[Start of section]
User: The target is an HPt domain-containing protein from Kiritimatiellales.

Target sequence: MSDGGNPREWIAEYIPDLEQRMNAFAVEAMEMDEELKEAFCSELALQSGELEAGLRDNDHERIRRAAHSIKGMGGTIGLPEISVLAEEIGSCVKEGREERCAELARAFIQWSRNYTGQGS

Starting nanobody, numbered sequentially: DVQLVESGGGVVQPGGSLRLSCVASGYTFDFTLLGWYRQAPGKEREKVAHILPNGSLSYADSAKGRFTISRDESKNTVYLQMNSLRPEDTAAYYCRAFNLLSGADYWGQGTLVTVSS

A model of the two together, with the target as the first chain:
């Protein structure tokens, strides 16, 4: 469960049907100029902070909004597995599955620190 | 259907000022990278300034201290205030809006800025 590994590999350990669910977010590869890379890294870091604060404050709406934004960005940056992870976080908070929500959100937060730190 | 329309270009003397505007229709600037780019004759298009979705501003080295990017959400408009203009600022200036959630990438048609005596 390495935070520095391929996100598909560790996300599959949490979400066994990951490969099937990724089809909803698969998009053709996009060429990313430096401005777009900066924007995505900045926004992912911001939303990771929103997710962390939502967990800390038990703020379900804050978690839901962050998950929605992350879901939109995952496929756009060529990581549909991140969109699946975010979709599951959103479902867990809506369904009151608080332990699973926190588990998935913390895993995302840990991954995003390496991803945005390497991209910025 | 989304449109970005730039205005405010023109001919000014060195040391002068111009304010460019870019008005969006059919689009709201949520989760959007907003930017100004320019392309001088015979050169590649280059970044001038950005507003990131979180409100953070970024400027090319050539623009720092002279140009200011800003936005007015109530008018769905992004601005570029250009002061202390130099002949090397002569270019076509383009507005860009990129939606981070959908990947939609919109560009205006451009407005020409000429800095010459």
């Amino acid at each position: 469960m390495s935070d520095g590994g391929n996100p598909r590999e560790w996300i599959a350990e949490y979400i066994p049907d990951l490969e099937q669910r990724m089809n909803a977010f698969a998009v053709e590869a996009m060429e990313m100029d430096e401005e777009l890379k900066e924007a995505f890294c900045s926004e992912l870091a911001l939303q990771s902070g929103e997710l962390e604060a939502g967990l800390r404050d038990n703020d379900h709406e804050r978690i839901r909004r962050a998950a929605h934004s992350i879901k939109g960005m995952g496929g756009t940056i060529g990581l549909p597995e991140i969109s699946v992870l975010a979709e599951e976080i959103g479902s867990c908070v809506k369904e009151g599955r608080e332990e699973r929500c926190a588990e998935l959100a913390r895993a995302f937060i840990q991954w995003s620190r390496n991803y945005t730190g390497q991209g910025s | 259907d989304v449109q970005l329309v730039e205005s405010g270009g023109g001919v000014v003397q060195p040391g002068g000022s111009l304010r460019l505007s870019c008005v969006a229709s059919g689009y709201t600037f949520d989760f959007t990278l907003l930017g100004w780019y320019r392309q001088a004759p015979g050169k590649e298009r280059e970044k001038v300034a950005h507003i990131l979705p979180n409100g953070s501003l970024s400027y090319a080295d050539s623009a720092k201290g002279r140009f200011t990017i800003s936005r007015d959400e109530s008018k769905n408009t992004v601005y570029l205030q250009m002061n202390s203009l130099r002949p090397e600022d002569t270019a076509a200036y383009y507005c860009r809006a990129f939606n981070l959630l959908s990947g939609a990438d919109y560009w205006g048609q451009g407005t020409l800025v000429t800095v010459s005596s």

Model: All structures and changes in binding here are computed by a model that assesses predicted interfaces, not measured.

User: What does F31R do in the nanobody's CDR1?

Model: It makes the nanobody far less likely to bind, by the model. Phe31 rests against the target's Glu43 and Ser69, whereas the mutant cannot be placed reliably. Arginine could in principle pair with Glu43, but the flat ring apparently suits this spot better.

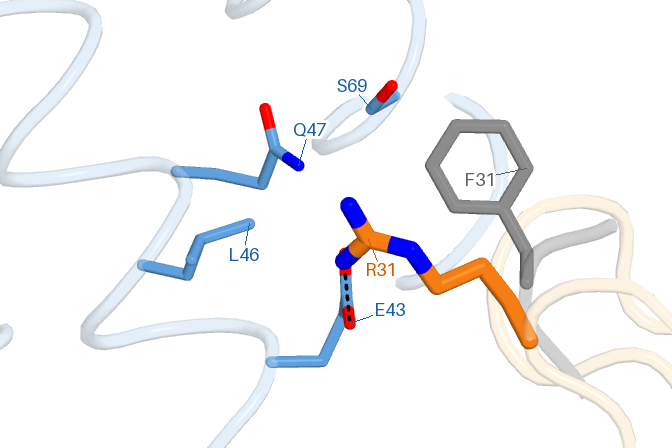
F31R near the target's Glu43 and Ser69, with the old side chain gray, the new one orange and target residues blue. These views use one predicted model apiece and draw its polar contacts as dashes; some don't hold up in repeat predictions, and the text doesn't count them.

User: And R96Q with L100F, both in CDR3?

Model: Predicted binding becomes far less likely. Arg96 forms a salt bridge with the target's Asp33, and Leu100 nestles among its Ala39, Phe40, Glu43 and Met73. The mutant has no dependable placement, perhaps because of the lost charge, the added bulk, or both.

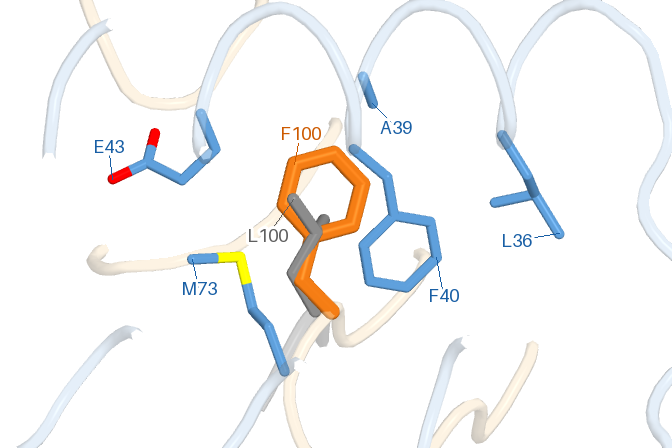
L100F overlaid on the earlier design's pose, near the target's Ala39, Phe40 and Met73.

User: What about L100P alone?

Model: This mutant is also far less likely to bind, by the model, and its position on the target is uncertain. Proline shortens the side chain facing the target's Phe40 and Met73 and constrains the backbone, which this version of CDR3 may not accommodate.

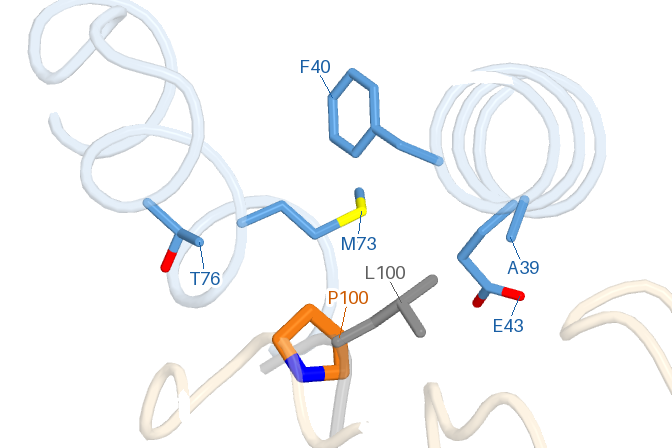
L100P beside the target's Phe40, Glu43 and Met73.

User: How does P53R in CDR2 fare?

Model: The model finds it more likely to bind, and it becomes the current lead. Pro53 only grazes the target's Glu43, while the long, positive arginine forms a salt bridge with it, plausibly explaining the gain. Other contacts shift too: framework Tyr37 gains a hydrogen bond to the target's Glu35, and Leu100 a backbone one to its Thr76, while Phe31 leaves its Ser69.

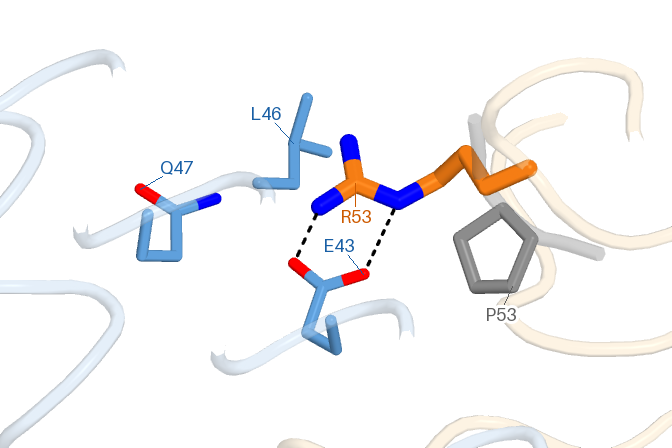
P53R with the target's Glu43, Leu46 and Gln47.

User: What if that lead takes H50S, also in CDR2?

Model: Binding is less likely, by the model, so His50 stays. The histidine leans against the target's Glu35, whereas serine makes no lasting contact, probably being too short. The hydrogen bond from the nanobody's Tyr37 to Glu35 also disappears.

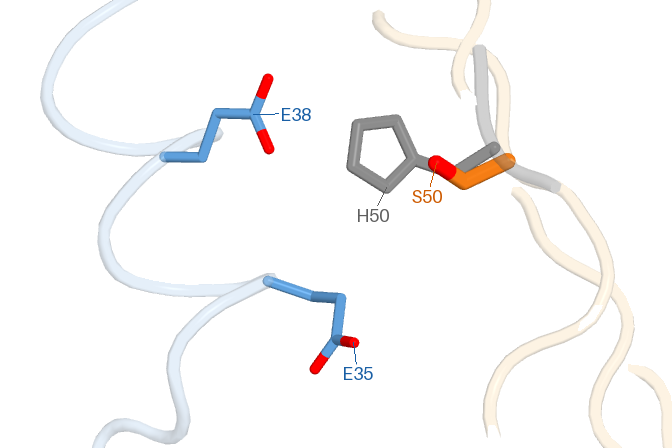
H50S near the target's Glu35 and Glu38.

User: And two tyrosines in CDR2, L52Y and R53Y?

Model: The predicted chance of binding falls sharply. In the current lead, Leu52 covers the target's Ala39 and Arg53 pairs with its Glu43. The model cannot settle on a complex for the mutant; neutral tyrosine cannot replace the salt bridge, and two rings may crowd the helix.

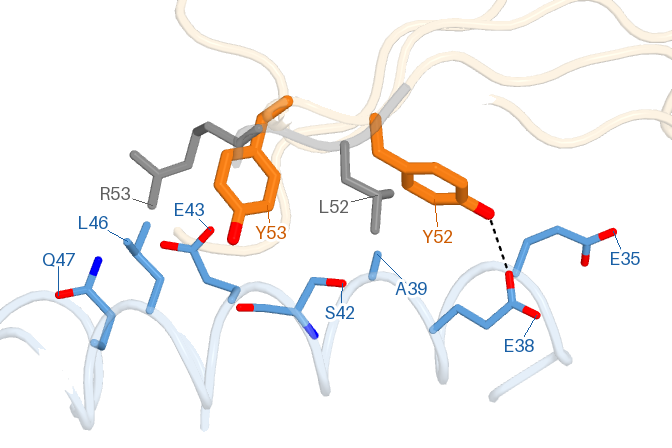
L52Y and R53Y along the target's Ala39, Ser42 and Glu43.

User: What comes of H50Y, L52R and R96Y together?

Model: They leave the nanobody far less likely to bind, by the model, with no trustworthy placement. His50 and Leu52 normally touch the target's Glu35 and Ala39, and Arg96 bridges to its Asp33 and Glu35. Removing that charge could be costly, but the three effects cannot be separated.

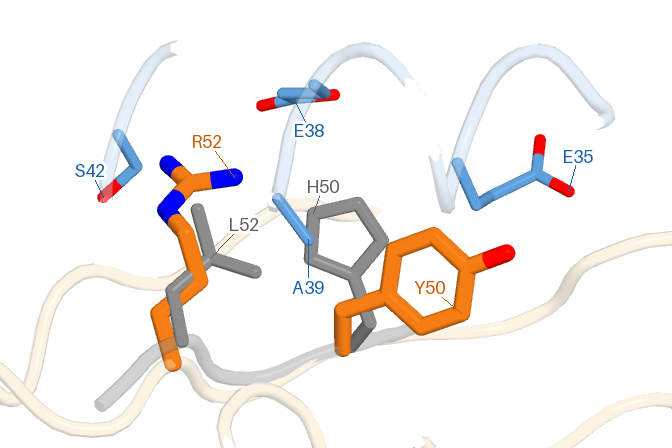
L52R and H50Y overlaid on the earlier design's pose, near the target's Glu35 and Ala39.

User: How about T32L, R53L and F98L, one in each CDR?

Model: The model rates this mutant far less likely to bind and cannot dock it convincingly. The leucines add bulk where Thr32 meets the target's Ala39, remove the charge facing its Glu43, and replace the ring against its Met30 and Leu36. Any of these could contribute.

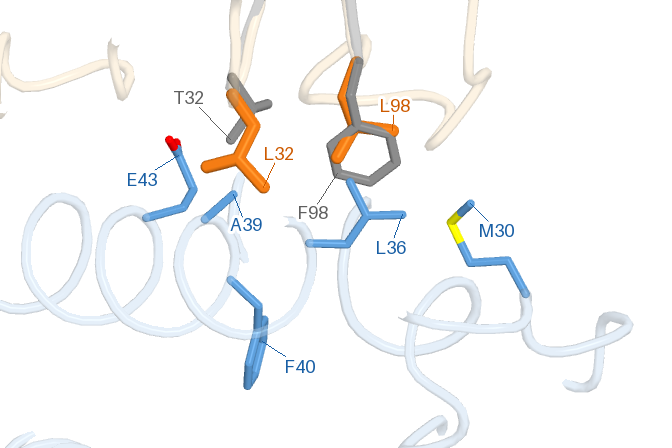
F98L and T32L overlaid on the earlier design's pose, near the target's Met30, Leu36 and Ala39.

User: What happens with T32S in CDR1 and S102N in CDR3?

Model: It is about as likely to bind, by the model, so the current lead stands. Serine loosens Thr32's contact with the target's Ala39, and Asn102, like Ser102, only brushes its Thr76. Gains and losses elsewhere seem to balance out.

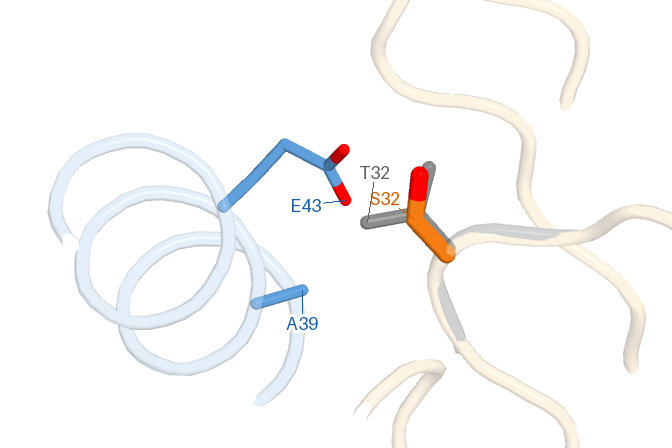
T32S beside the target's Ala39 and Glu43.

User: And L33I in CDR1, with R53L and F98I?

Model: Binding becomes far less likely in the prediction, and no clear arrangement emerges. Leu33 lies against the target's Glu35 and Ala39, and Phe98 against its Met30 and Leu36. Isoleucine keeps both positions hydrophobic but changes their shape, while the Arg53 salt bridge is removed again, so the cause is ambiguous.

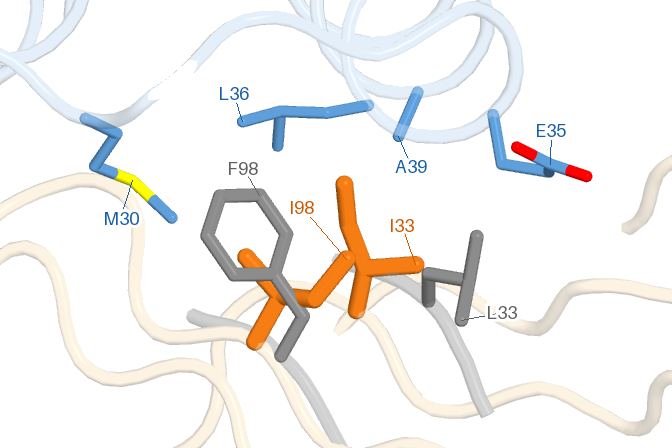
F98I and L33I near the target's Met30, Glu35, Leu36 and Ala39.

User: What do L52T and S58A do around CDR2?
[End of section]
WHAT TO DO: Output every entry above exactly, minus the pictures.

WRITTEN REPLY:
User: The target is an HPt domain-containing protein from Kiritimatiellales.

Target sequence: MSDGGNPREWIAEYIPDLEQRMNAFAVEAMEMDEELKEAFCSELALQSGELEAGLRDNDHERIRRAAHSIKGMGGTIGLPEISVLAEEIGSCVKEGREERCAELARAFIQWSRNYTGQGS

Starting nanobody, numbered sequentially: DVQLVESGGGVVQPGGSLRLSCVASGYTFDFTLLGWYRQAPGKEREKVAHILPNGSLSYADSAKGRFTISRDESKNTVYLQMNSLRPEDTAAYYCRAFNLLSGADYWGQGTLVTVSS

A model of the two together, with the target as the first chain:
């Protein structure tokens, strides 16, 4: 469960049907100029902070909004597995599955620190 | 259907000022990278300034201290205030809006800025 590994590999350990669910977010590869890379890294870091604060404050709406934004960005940056992870976080908070929500959100937060730190 | 329309270009003397505007229709600037780019004759298009979705501003080295990017959400408009203009600022200036959630990438048609005596 390495935070520095391929996100598909560790996300599959949490979400066994990951490969099937990724089809909803698969998009053709996009060429990313430096401005777009900066924007995505900045926004992912911001939303990771929103997710962390939502967990800390038990703020379900804050978690839901962050998950929605992350879901939109995952496929756009060529990581549909991140969109699946975010979709599951959103479902867990809506369904009151608080332990699973926190588990998935913390895993995302840990991954995003390496991803945005390497991209910025 | 989304449109970005730039205005405010023109001919000014060195040391002068111009304010460019870019008005969006059919689009709201949520989760959007907003930017100004320019392309001088015979050169590649280059970044001038950005507003990131979180409100953070970024400027090319050539623009720092002279140009200011800003936005007015109530008018769905992004601005570029250009002061202390130099002949090397002569270019076509383009507005860009990129939606981070959908990947939609919109560009205006451009407005020409000429800095010459």
């Amino acid at each position: 469960m390495s935070d520095g590994g391929n996100p598909r590999e560790w996300i599959a350990e949490y979400i066994p049907d990951l490969e099937q669910r990724m089809n909803a977010f698969a998009v053709e590869a996009m060429e990313m100029d430096e401005e777009l890379k900066e924007a995505f890294c900045s926004e992912l870091a911001l939303q990771s902070g929103e997710l962390e604060a939502g967990l800390r404050d038990n703020d379900h709406e804050r978690i839901r909004r962050a998950a929605h934004s992350i879901k939109g960005m995952g496929g756009t940056i060529g990581l549909p597995e991140i969109s699946v992870l975010a979709e599951e976080i959103g479902s867990c908070v809506k369904e009151g599955r608080e332990e699973r929500c926190a588990e998935l959100a913390r895993a995302f937060i840990q991954w995003s620190r390496n991803y945005t730190g390497q991209g910025s | 259907d989304v449109q970005l329309v730039e205005s405010g270009g023109g001919v000014v003397q060195p040391g002068g000022s111009l304010r460019l505007s870019c008005v969006a229709s059919g689009y709201t600037f949520d989760f959007t990278l907003l930017g100004w780019y320019r392309q001088a004759p015979g050169k590649e298009r280059e970044k001038v300034a950005h507003i990131l979705p979180n409100g953070s501003l970024s400027y090319a080295d050539s623009a720092k201290g002279r140009f200011t990017i800003s936005r007015d959400e109530s008018k769905n408009t992004v601005y570029l205030q250009m002061n202390s203009l130099r002949p090397e600022d002569t270019a076509a200036y383009y507005c860009r809006a990129f939606n981070l959630l959908s990947g939609a990438d919109y560009w205006g048609q451009g407005t020409l800025v000429t800095v010459s005596s």

Model: All structures and changes in binding here are computed by a model that assesses predicted interfaces, not measured.

User: What does F31R do in the nanobody's CDR1?

Model: It makes the nanobody far less likely to bind, by the model. Phe31 rests against the target's Glu43 and Ser69, whereas the mutant cannot be placed reliably. Arginine could in principle pair with Glu43, but the flat ring apparently suits this spot better.

F31R near the target's Glu43 and Ser69, with the old side chain gray, the new one orange and target residues blue. These views use one predicted model apiece and draw its polar contacts as dashes; some don't hold up in repeat predictions, and the text doesn't count them.

User: And R96Q with L100F, both in CDR3?

Model: Predicted binding becomes far less likely. Arg96 forms a salt bridge with the target's Asp33, and Leu100 nestles among its Ala39, Phe40, Glu43 and Met73. The mutant has no dependable placement, perhaps because of the lost charge, the added bulk, or both.

L100F overlaid on the earlier design's pose, near the target's Ala39, Phe40 and Met73.

User: What about L100P alone?

Model: This mutant is also far less likely to bind, by the model, and its position on the target is uncertain. Proline shortens the side chain facing the target's Phe40 and Met73 and constrains the backbone, which this version of CDR3 may not accommodate.

L100P beside the target's Phe40, Glu43 and Met73.

User: How does P53R in CDR2 fare?

Model: The model finds it more likely to bind, and it becomes the current lead. Pro53 only grazes the target's Glu43, while the long, positive arginine forms a salt bridge with it, plausibly explaining the gain. Other contacts shift too: framework Tyr37 gains a hydrogen bond to the target's Glu35, and Leu100 a backbone one to its Thr76, while Phe31 leaves its Ser69.

P53R with the target's Glu43, Leu46 and Gln47.

User: What if that lead takes H50S, also in CDR2?

Model: Binding is less likely, by the model, so His50 stays. The histidine leans against the target's Glu35, whereas serine makes no lasting contact, probably being too short. The hydrogen bond from the nanobody's Tyr37 to Glu35 also disappears.

H50S near the target's Glu35 and Glu38.

User: And two tyrosines in CDR2, L52Y and R53Y?

Model: The predicted chance of binding falls sharply. In the current lead, Leu52 covers the target's Ala39 and Arg53 pairs with its Glu43. The model cannot settle on a complex for the mutant; neutral tyrosine cannot replace the salt bridge, and two rings may crowd the helix.

L52Y and R53Y along the target's Ala39, Ser42 and Glu43.

User: What comes of H50Y, L52R and R96Y together?

Model: They leave the nanobody far less likely to bind, by the model, with no trustworthy placement. His50 and Leu52 normally touch the target's Glu35 and Ala39, and Arg96 bridges to its Asp33 and Glu35. Removing that charge could be costly, but the three effects cannot be separated.

L52R and H50Y overlaid on the earlier design's pose, near the target's Glu35 and Ala39.

User: How about T32L, R53L and F98L, one in each CDR?

Model: The model rates this mutant far less likely to bind and cannot dock it convincingly. The leucines add bulk where Thr32 meets the target's Ala39, remove the charge facing its Glu43, and replace the ring against its Met30 and Leu36. Any of these could contribute.

F98L and T32L overlaid on the earlier design's pose, near the target's Met30, Leu36 and Ala39.

User: What happens with T32S in CDR1 and S102N in CDR3?

Model: It is about as likely to bind, by the model, so the current lead stands. Serine loosens Thr32's contact with the target's Ala39, and Asn102, like Ser102, only brushes its Thr76. Gains and losses elsewhere seem to balance out.

T32S beside the target's Ala39 and Glu43.

User: And L33I in CDR1, with R53L and F98I?

Model: Binding becomes far less likely in the prediction, and no clear arrangement emerges. Leu33 lies against the target's Glu35 and Ala39, and Phe98 against its Met30 and Leu36. Isoleucine keeps both positions hydrophobic but changes their shape, while the Arg53 salt bridge is removed again, so the cause is ambiguous.

F98I and L33I near the target's Met30, Glu35, Leu36 and Ala39.

User: What do L52T and S58A do around CDR2?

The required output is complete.